Ксинем явно собрался обругать Ирисса, но было уже поздно. Келлхус заговорил.

— Это просто притча, — сказал князь Атритау. — Я узнал ее от скюльвендов. Звучит она примерно так: некрупный, стройный молодой бык и его коровы, к потрясению своему, обнаружили, что хозяин купил другого быка, с более широкой грудью, более толстыми рогами и более скверным характером. Но все равно, когда сын хозяина привел нового быка на пастбище, молодой бык опустил голову, выставил рога и принялся фыркать и рыть копытом землю. «Нет! — вскричали коровы. — Пожалуйста, не надо рисковать жизнью из-за нас!» — «Рисковать жизнью? — удивился молодой бык. — Я просто забочусь о том, чтобы он знал, что я — бык!»

Мгновение тишины и взрыв смеха.

— Скюльвендская притча? — переспросил Ксинем, смеясь. — Вы…

— Вот что я думаю! — воскликнул Ирисс, перекрывая общий хохот. — Вот мое толкование! Слушайте! Эта притча означает, что наше достоинство — нет, наша честь — дороже всего, даже наших жен!

— Да ничего она не означает, — сказал Ксинем, вытирая выступившие на глазах слезы. — Это просто шутка, только и всего.

— Это притча о мужестве, — проскрежетал Найюр, и все смолкли, потрясенные.
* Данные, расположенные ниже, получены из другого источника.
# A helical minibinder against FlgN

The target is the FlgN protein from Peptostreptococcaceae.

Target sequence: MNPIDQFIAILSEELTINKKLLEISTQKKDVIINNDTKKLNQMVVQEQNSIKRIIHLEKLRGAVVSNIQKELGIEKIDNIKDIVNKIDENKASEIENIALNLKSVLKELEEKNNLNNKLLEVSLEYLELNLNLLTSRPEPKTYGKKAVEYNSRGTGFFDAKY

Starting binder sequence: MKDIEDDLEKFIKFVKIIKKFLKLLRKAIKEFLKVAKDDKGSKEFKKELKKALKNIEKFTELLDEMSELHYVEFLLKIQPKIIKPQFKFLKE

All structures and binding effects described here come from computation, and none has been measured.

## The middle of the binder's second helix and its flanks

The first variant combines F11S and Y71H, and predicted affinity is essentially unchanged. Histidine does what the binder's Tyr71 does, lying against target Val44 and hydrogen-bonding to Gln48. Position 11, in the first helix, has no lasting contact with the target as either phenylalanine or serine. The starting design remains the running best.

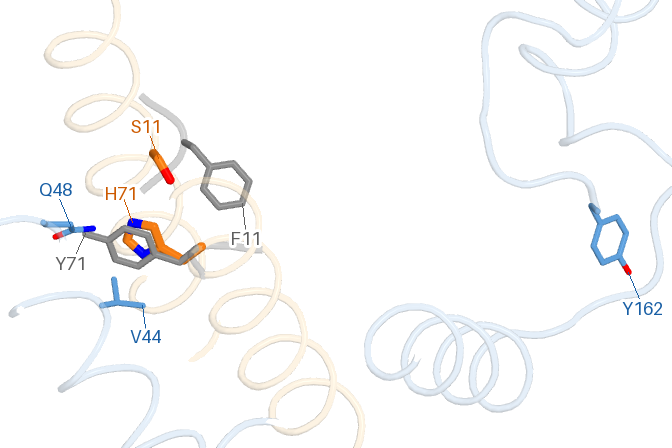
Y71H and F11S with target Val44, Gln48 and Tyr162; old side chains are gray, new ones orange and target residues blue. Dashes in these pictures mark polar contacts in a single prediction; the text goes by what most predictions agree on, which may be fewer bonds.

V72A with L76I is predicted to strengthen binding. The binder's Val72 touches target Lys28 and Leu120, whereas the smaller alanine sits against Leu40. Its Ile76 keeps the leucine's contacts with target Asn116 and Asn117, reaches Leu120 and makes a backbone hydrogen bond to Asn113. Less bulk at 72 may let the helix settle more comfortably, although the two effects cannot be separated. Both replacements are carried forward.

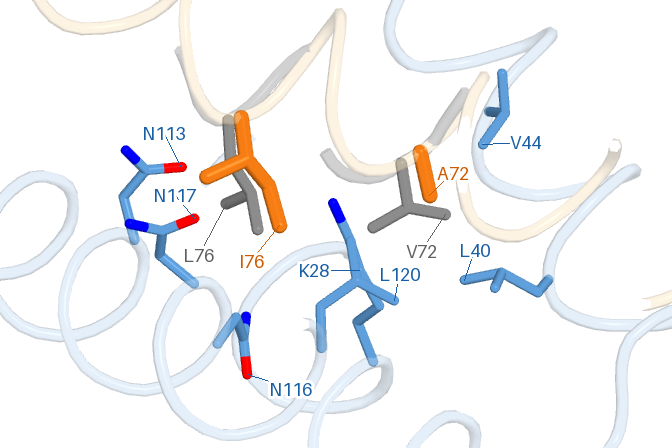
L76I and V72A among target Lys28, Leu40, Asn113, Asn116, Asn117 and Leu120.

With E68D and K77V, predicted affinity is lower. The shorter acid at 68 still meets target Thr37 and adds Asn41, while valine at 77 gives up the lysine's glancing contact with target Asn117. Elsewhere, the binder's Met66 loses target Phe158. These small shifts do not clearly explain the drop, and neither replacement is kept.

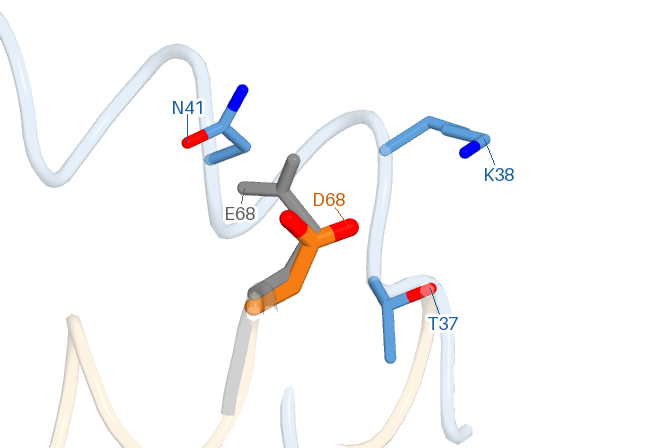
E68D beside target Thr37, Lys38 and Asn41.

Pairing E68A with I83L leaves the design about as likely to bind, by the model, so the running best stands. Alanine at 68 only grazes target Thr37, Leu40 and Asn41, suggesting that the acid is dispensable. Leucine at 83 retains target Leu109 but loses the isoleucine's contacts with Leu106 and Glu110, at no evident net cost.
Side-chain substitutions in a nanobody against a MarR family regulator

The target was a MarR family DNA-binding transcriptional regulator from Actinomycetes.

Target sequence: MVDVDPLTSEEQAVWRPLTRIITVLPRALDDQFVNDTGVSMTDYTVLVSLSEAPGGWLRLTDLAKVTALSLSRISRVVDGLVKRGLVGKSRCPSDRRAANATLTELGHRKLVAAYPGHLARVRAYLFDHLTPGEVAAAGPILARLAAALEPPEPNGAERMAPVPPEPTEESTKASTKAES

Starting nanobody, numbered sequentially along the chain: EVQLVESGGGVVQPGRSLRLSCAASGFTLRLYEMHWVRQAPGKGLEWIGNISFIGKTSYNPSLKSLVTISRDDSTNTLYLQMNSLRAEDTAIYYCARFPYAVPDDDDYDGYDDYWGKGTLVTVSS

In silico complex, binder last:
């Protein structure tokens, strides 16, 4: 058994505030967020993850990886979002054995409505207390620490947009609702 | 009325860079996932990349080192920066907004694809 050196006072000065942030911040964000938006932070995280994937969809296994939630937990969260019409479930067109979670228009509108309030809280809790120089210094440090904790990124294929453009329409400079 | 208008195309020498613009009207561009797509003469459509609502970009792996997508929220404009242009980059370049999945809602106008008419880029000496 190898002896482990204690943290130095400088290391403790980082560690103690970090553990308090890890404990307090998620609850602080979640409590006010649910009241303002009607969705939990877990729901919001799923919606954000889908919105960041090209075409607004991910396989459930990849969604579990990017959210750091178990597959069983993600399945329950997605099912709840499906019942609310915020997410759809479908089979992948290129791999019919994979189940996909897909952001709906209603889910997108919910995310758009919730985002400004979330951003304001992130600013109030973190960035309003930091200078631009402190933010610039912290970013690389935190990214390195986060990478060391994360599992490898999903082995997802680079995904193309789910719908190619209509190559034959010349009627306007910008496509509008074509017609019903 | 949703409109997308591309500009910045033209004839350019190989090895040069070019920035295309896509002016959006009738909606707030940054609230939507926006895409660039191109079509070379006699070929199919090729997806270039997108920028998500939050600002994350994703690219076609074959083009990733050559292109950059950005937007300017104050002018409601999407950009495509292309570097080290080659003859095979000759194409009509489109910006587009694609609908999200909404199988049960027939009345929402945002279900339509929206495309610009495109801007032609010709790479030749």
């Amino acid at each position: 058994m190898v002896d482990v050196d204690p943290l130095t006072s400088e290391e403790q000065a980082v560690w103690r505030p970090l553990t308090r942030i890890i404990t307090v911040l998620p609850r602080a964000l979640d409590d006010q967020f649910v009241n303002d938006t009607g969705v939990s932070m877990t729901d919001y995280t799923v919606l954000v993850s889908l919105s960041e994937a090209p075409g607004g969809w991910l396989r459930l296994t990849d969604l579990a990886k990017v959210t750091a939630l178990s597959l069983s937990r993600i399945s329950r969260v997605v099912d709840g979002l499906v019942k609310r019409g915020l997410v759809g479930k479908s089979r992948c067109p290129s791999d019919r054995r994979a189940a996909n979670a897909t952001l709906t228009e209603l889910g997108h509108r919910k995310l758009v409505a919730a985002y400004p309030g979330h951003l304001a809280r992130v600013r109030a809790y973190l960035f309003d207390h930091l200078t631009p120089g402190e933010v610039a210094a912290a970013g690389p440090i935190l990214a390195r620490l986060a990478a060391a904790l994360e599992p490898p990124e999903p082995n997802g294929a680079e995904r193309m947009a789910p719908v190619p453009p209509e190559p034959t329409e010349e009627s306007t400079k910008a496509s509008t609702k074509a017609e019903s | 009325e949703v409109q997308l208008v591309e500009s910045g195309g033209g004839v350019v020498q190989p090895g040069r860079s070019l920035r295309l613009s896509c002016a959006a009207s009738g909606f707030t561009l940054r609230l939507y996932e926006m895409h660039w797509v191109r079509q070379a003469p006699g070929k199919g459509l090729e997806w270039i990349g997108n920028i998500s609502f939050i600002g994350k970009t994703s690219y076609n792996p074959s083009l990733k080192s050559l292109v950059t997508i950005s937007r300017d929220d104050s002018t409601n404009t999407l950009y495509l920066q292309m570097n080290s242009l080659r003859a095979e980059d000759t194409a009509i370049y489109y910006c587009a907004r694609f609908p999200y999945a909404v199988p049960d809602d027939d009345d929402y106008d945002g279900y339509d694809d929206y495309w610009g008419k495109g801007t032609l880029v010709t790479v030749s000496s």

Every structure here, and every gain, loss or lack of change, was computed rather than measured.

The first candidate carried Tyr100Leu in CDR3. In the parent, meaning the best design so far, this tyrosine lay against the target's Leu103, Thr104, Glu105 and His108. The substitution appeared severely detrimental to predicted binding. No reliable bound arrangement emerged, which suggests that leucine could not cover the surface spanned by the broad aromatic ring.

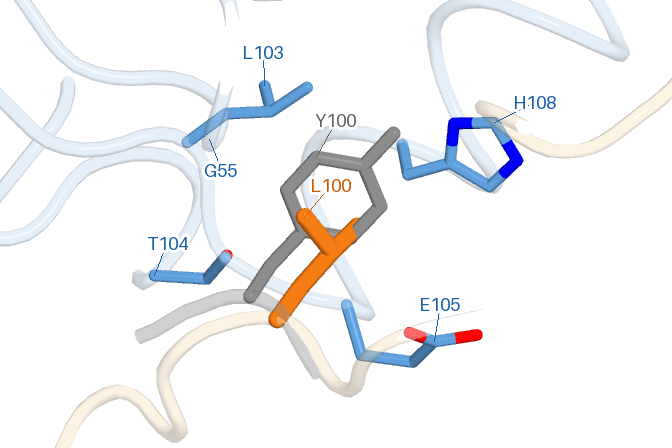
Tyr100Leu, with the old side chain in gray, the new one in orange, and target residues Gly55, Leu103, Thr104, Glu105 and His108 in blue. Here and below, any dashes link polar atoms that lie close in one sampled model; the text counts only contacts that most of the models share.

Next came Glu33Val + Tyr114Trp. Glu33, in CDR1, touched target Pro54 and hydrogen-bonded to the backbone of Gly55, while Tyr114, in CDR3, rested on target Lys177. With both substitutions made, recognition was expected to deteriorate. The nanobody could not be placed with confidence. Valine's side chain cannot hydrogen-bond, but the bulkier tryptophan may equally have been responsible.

Ахкеймион попытался понять, что же на самом деле сказал неразговорчивый варвар.

Скюльвенд сплюнул в огонь.

— Эту историю старики рассказывают мальчишкам, чтобы пристыдить их, чтобы научить, что красивые жесты ничего не значат, что реальна только смерть.

Все переглянулись. Один лишь Зенкаппа громко рассмеялся.

Ахкеймион подался вперед.

— А ты что скажешь, Келлхус? Что, по-твоему, это означает? Келлхус пожал плечами, явно удивляясь, что ему нужно так много объяснять. Он поднял на Ахкеймиона дружеский, но совершенно неумолимый взгляд.

— Это означает, что иногда из молодого быка получается неплохая корова…

Все снова расхохотались, но Ахкеймион с трудом изобразил слабое подобие улыбки. Да что его, собственно, так разозлило?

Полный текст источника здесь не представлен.